If there’s a time to be less reliant on the oil and gas sector, now is probably it. That could well be what British engineering software company Aveva is thinking as it embarks on its acquisition of select industrial software assets from France’s Schneider Electric, which will give it more access to other industrial sectors like pharmaceuticals, food and beverage, mining, water/wastewater and chemicals. The oil and gas industry currently accounts for about 45 percent of Aveva’s revenue. The agreement would also give Aveva considerably more access to the American market.

What Schneider Electric is thinking, however, has been a subject of considerable speculation. The industrial software assets that are on the table in this deal include, among others, the Invensys software assets that Schneider bought in 2013. So what does it mean that Schneider seems to be selling that software business off? That the Schneider/Invensys acquisition that seemed to be going well is actually going south? No, I don’t think so.

Such speculation is premature and merely sensational. It’s also important to really look at the new deal with Aveva. Although Aveva is reportedly acquiring Schneider Software, Schneider is also paying £550 million (about $860 million) for new Aveva shares. This will give Schneider Electric 53.5 percent ownership of what will now be known as the Enlarged Aveva Group. The transaction is actually classified as a reverse takeover of Aveva.

Combining Aveva with software assets of Schneider Electric seems to make sense. When Schneider announced its acquisition of Invensys two years ago, it pointed in particular to the benefits of acquiring an industrial automation player with a strong software presence. Indeed, software has become a vital component of the automation landscape. And combining those assets with Aveva’s only makes Schneider’s software proposition that much stronger.

“The combination will create a global leader in industrial software, with a unique portfolio of asset management solutions from design and build to operations, and will address customers’ requirements along the full asset lifecycle in key industrial and infrastructure markets,” said Jean-Pascal Tricoire, chairman and CEO of Schneider Electric. “It will also create the right environment for the software teams to develop aggressively their business, while benefiting from the multiple commercial access of Schneider around the world.”

Together, the Enlarged Aveva Group will be able to provide an integrated offering of the complete digital asset lifecycle—including process simulation, 3D design, asset data management, operations management and asset performance management for large, complex engineering projects in the process and plant industries. The product portfolio will include Schneider Electric’s SimSci, Wonderware and Avantis along with Aveva PDMS, Aveva Everything3D and Aveva Net. Combined revenue is expected to be about £534 million (about $834 million).

“The transaction will be transformational to Aveva, creating a global leader in industrial software, which will be able to better compete on a global scale,” said Richard Longdon, Aveva’s CEO. “Through the acquisition of Schneider Software, Aveva will significantly expand its scale and product portfolio, diversify its end user markets and increase its geographic exposure to the U.S. market, in line with our strategic goals.”

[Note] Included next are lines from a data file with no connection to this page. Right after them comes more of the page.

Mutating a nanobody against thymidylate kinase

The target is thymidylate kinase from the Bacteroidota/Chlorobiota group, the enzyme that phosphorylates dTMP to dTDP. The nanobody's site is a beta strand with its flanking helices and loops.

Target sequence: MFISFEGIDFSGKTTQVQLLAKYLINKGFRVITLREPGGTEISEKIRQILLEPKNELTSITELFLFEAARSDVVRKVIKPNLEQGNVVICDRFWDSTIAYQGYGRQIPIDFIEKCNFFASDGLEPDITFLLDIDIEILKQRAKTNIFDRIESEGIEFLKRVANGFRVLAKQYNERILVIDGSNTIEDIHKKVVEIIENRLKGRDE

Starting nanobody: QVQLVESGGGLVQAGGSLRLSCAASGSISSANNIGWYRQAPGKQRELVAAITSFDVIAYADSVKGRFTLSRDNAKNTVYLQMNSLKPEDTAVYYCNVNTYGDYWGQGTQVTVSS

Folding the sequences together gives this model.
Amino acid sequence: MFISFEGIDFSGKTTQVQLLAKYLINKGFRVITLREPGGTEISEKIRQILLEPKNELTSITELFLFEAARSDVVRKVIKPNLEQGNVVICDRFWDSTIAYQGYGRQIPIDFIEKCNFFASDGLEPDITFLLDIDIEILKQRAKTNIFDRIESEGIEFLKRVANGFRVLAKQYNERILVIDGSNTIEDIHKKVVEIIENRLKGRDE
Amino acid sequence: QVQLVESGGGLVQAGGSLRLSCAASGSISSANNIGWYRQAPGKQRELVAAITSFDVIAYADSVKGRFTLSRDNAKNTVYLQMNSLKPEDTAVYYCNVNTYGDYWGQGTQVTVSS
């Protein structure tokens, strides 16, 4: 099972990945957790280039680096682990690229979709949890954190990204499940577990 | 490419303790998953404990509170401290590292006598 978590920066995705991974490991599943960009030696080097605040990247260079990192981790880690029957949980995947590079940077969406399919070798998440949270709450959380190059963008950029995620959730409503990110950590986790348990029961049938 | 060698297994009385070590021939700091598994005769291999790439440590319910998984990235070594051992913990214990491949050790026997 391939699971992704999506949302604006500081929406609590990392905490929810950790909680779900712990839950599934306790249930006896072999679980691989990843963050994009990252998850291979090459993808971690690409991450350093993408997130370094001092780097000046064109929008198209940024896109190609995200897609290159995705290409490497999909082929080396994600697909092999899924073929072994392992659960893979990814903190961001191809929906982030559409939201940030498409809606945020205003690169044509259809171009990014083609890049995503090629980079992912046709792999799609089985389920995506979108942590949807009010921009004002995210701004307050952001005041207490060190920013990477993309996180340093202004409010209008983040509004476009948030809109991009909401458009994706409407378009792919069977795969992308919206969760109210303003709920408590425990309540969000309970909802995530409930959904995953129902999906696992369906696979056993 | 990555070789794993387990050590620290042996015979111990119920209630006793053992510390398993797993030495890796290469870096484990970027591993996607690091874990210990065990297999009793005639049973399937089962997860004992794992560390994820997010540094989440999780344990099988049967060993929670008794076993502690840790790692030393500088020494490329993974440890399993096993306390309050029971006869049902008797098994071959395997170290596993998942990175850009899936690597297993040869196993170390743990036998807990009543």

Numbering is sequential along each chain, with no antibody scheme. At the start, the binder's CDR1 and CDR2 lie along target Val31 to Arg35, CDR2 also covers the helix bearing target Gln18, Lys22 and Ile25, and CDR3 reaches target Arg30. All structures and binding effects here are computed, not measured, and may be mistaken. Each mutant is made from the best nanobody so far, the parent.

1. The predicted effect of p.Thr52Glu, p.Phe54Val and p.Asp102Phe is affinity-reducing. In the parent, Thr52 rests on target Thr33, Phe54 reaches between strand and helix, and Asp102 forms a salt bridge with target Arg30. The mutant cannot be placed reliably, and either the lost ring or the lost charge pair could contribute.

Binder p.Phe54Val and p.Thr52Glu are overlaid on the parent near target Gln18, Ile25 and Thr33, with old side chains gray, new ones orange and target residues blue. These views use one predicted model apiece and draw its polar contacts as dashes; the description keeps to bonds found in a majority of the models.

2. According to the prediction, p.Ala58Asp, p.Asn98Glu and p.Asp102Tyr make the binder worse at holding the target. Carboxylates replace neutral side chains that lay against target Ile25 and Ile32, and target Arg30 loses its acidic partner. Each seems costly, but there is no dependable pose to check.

Tricoire added, “We believe that through increased scale, complementary footprint and joint R&D capabilities, the transaction will generate synergies that will benefit customers and shareholders alike.”

The transaction remains subject to the completion of mutual due diligence, agreement on the terms of legal documentation, the approval of the boards of Schneider Electric and Aveva, Aveva shareholder approval, and relevant anti-trust and regulatory approvals.